● Description of the task:
Up to and including the line with "structure tokens, strides", output the records exactly as they appear.

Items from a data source
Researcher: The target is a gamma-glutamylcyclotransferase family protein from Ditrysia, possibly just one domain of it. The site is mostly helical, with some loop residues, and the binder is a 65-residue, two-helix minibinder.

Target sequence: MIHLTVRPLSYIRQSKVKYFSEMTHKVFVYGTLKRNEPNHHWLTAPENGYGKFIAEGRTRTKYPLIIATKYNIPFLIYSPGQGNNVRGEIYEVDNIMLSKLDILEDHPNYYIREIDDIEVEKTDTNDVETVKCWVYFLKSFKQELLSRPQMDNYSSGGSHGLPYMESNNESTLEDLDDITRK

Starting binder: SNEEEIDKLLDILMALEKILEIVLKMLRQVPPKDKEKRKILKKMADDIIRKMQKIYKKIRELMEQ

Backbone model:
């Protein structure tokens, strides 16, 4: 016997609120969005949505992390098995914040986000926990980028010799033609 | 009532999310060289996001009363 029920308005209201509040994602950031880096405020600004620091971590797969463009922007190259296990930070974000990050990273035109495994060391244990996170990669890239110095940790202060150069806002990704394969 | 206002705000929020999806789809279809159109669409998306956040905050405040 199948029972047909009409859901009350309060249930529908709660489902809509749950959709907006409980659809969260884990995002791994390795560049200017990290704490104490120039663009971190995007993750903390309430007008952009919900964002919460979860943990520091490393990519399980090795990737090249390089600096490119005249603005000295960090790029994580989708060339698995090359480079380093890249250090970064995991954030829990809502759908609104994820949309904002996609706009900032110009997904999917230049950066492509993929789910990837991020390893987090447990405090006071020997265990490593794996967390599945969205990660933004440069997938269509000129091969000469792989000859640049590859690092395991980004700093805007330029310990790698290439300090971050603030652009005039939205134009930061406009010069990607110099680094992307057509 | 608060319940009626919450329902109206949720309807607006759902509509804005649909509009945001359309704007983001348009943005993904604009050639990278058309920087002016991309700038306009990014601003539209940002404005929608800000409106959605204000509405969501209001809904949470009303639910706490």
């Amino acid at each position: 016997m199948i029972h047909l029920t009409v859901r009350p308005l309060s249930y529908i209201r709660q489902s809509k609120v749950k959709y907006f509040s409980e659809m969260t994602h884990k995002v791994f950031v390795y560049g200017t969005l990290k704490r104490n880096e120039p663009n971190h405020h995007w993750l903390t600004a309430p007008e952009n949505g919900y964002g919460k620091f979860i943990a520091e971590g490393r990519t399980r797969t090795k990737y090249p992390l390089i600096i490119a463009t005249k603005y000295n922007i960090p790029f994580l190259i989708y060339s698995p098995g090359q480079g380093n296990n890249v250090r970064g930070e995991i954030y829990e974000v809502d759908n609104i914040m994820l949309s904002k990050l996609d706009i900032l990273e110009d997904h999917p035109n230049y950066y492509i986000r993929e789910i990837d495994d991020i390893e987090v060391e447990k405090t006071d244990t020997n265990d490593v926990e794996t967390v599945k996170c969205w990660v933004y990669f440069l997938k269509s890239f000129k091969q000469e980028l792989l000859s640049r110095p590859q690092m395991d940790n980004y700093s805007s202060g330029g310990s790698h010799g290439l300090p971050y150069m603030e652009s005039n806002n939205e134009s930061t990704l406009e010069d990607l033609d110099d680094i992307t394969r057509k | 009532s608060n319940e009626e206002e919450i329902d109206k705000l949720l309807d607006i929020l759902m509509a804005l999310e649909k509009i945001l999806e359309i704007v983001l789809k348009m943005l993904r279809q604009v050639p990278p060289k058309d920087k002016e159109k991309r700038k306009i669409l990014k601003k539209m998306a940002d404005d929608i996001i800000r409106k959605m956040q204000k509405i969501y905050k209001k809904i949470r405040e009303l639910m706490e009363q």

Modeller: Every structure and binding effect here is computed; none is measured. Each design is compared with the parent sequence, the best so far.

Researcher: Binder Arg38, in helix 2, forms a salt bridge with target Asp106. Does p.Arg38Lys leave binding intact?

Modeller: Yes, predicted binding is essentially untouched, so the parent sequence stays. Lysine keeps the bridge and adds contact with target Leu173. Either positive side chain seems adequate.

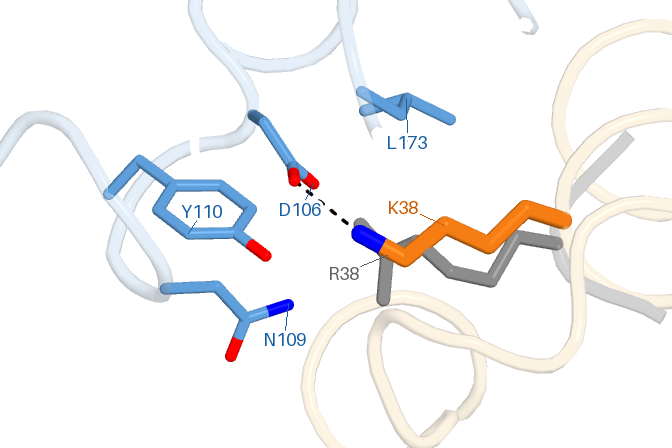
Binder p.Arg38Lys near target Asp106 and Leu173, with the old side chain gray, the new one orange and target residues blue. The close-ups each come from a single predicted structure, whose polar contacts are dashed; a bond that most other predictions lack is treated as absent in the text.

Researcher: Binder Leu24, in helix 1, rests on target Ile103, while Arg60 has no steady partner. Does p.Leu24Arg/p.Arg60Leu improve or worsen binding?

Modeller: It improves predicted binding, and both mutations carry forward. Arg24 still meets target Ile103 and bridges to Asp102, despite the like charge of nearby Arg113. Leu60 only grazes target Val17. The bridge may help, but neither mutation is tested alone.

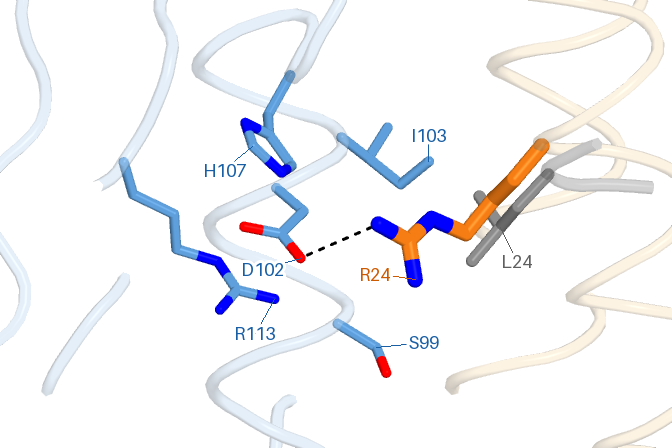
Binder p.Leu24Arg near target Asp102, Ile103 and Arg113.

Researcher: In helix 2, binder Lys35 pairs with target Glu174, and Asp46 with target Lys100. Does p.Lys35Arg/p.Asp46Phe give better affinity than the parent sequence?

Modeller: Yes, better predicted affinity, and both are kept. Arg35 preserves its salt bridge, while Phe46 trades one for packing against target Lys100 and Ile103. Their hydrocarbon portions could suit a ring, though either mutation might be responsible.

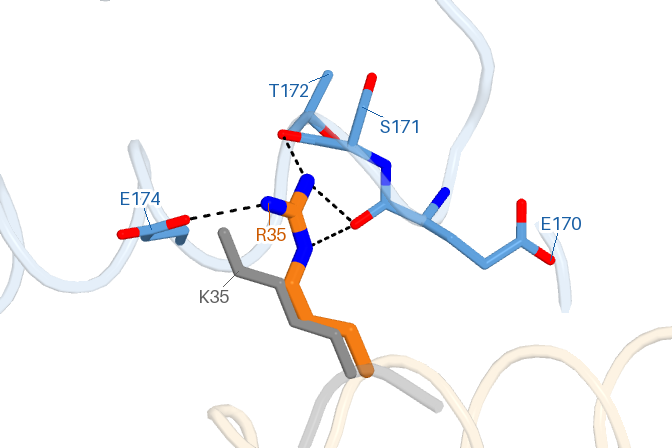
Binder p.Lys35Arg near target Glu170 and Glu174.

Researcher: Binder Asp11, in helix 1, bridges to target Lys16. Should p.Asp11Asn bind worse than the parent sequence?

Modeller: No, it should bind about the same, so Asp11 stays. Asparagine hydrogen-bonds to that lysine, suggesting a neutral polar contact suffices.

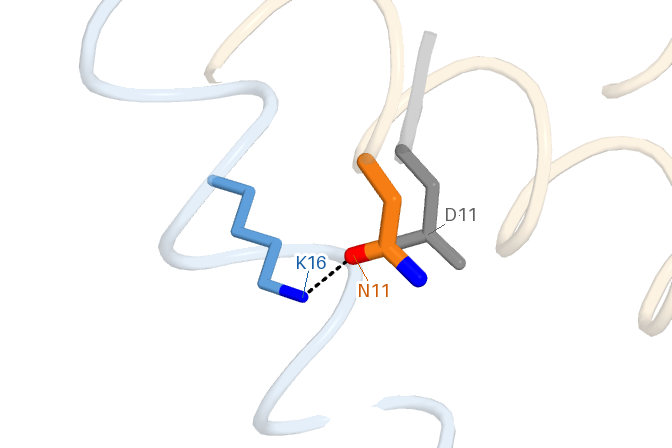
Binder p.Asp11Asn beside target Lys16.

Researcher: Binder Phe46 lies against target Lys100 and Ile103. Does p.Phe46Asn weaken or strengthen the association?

● Your response:
Researcher: The target is a gamma-glutamylcyclotransferase family protein from Ditrysia, possibly just one domain of it. The site is mostly helical, with some loop residues, and the binder is a 65-residue, two-helix minibinder.

Target sequence: MIHLTVRPLSYIRQSKVKYFSEMTHKVFVYGTLKRNEPNHHWLTAPENGYGKFIAEGRTRTKYPLIIATKYNIPFLIYSPGQGNNVRGEIYEVDNIMLSKLDILEDHPNYYIREIDDIEVEKTDTNDVETVKCWVYFLKSFKQELLSRPQMDNYSSGGSHGLPYMESNNESTLEDLDDITRK

Starting binder: SNEEEIDKLLDILMALEKILEIVLKMLRQVPPKDKEKRKILKKMADDIIRKMQKIYKKIRELMEQ

Backbone model:
């Protein structure tokens, strides 16, 4: 016997609120969005949505992390098995914040986000926990980028010799033609 | 009532999310060289996001009363 029920308005209201509040994602950031880096405020600004620091971590797969463009922007190259296990930070974000990050990273035109495994060391244990996170990669890239110095940790202060150069806002990704394969 | 206002705000929020999806789809279809159109669409998306956040905050405040 199948029972047909009409859901009350309060249930529908709660489902809509749950959709907006409980659809969260884990995002791994390795560049200017990290704490104490120039663009971190995007993750903390309430007008952009919900964002919460979860943990520091490393990519399980090795990737090249390089600096490119005249603005000295960090790029994580989708060339698995090359480079380093890249250090970064995991954030829990809502759908609104994820949309904002996609706009900032110009997904999917230049950066492509993929789910990837991020390893987090447990405090006071020997265990490593794996967390599945969205990660933004440069997938269509000129091969000469792989000859640049590859690092395991980004700093805007330029310990790698290439300090971050603030652009005039939205134009930061406009010069990607110099680094992307057509 | 608060319940009626919450329902109206949720309807607006759902509509804005649909509009945001359309704007983001348009943005993904604009050639990278058309920087002016991309700038306009990014601003539209940002404005929608800000409106959605204000509405969501209001809904949470009303639910706490």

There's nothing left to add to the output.